Cristina Alcine, advertising/marketing services coordinator in Production & Advertising Operations, participated in a similar type of program when she was in high school, so she knows first-hand how valuable they can be to young people.
“We need to create opportunities and spaces for youth to thrive,” she said. “We need to challenge them to think and dream bigger than what is presented directly in front of them. It’s important that we all share our resources and connections, provide words of encouragement as they’re figuring things out, and show up as a reminder that we’re in their corner during their journey towards success.”
The week after the W.E.B. Scholars talk, ASI hosted an onsite jazz performance featuring two local artists: Keith Spencer, an experienced baritone singer, and accompanist Peter Hilliard, music director of Villanova University’s Graduate Theatre Program.

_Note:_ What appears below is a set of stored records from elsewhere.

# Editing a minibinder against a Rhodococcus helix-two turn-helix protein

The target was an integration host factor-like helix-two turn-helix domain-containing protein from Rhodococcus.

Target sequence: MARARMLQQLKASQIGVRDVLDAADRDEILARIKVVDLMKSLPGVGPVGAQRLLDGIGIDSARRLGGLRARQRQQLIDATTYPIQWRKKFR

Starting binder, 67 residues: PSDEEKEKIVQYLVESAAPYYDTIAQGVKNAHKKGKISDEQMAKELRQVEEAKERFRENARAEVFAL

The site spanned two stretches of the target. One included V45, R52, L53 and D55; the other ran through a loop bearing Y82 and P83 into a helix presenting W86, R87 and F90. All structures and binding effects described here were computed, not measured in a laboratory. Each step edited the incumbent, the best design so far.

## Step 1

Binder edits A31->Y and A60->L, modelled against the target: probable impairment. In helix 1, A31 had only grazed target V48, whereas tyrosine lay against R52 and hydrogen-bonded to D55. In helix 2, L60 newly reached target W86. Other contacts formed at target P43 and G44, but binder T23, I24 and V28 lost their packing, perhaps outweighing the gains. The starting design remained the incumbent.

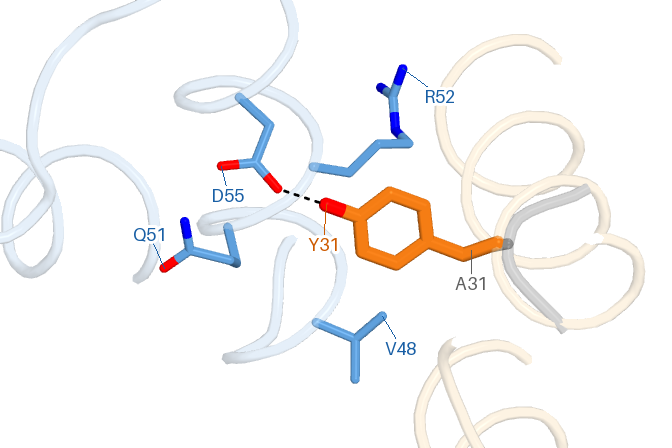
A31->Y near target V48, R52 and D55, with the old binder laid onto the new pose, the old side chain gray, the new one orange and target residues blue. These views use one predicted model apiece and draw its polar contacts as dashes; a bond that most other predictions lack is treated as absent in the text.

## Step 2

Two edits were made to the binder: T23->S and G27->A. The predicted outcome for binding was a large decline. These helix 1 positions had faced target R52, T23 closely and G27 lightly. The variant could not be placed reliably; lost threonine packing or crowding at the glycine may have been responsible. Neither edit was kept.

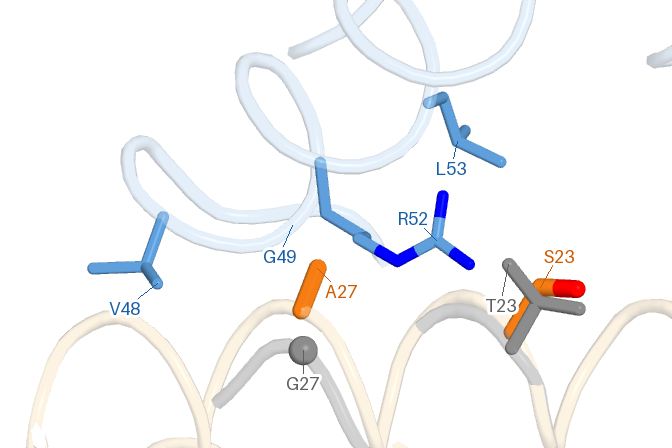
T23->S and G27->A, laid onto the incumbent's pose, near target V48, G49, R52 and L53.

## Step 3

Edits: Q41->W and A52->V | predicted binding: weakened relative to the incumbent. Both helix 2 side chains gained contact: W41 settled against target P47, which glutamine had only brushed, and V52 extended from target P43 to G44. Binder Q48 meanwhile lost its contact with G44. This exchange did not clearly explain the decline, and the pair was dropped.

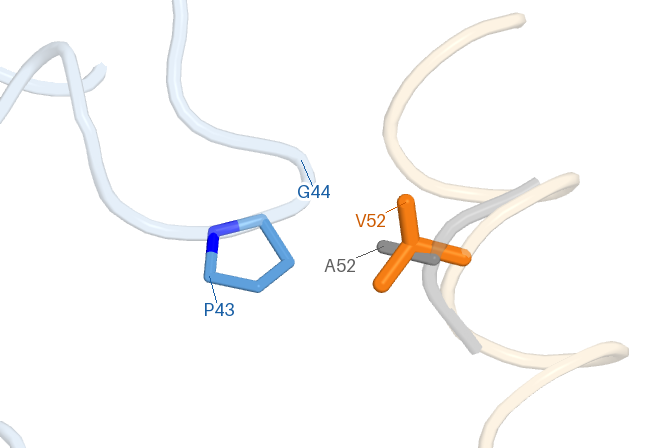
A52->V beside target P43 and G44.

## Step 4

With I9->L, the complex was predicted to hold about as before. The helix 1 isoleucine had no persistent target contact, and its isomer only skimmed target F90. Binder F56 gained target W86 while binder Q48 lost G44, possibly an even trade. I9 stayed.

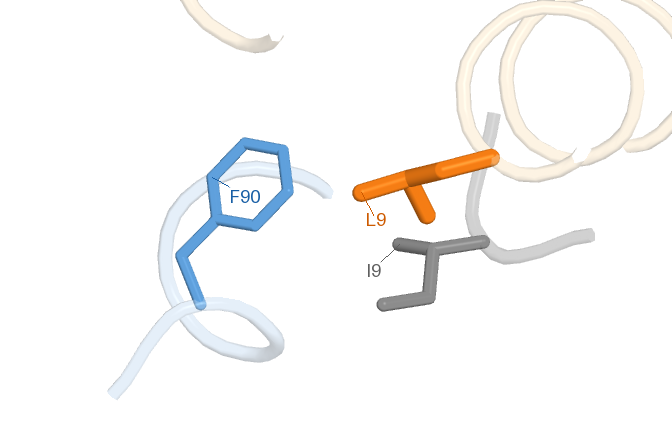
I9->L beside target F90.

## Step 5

Spencer and Hilliard guided attendees through a survey of Black music during the 20th century, with Spencer singing a variety of pieces – from spirituals like “Let My People Go,” “Joshua Fit the Battle of Jericho” and “No More Auction Block for Me,” to “Ol’ Man River” from Show Boat and “That Old Black Magic” from the Great American Songbook.
Show Boat from 1927 in particular was “a major pivot in American musical theater,” said Spencer. It was the first time a Black character was presented as a serious one, grappling with the weighty issues of life, rather than as a minstrel or buffoon for comedic relief.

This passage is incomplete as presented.